Depends on what you are going far (super lean or mass), but just be aware of the potential for some serious fat gain.
Just saying this because i found out the hard way ;)
 
You want more insulin. Insulin is the most anabolic hormone in your body. Why would you want to minimize that?

And if you are bulking and not gaining fat, then you aren't bulking.
 
oh, agreed. Its a matter of degrees, i guess. Insulin is a necessary component of putting on muscle for sure. I was just saying that some people have bigger insulin responses than others and store more fat as a result of eating carbs than others, like me. I have some serious diminishing returns after a certain point when it comes to % of diet from carbs. Wanted to throw out a word of caution in case the fellow was one of us ;)
 
Personally speaking, I prefer the fat gain and not being uber-ripped (the strange walnut-in-a-condom look never appealed to me) alongside abundant muscle growth to being said-walnut.

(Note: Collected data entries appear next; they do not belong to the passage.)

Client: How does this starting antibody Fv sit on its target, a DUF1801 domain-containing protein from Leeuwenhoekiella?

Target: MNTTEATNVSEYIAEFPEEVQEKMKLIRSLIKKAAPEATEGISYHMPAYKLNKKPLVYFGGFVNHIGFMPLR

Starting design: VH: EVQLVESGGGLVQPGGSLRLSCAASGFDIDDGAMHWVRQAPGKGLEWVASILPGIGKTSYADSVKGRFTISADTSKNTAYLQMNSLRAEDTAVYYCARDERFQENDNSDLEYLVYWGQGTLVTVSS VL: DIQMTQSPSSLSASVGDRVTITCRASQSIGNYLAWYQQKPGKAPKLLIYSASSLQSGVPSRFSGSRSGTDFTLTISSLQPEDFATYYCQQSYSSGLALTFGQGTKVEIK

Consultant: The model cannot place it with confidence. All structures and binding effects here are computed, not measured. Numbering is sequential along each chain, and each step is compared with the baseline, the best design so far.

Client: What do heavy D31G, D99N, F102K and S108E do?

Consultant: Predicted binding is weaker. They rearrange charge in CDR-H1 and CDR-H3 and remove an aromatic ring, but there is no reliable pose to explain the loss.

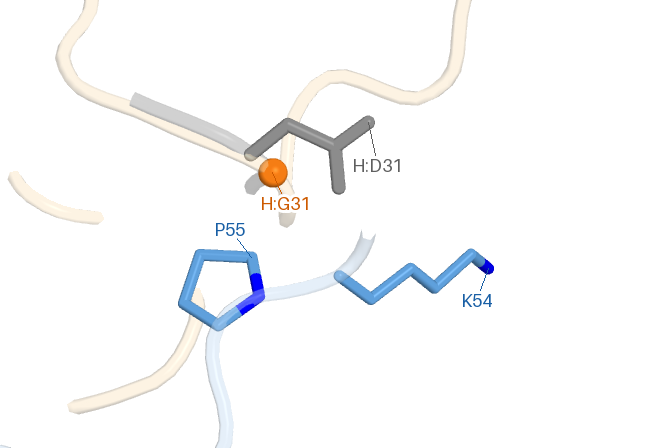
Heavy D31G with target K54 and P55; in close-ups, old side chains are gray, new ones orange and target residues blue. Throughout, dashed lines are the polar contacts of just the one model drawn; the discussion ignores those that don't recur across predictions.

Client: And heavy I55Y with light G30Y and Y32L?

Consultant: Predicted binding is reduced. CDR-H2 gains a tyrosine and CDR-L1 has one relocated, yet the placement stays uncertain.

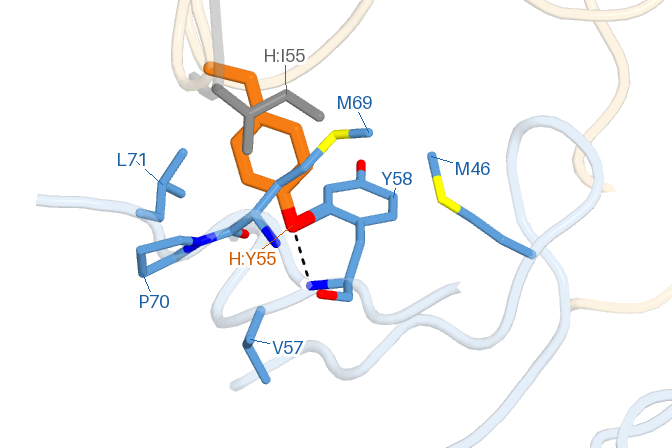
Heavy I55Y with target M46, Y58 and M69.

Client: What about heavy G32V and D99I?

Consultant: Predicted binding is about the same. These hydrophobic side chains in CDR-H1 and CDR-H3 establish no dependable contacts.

Also, IMO, I find fat-gain minimised if I eat the carbs around my workout (though this might just be anecdotal//speculative) and when cutting, eat your carbs pre-workout so your energy levels are higher for that period.

@Totentanz - how in the world do you ingest that level of fat every single day? I probably get a lot less dietary fat than I should, but 100+ grams would make me extremely nauseous (even over the ~16hr period).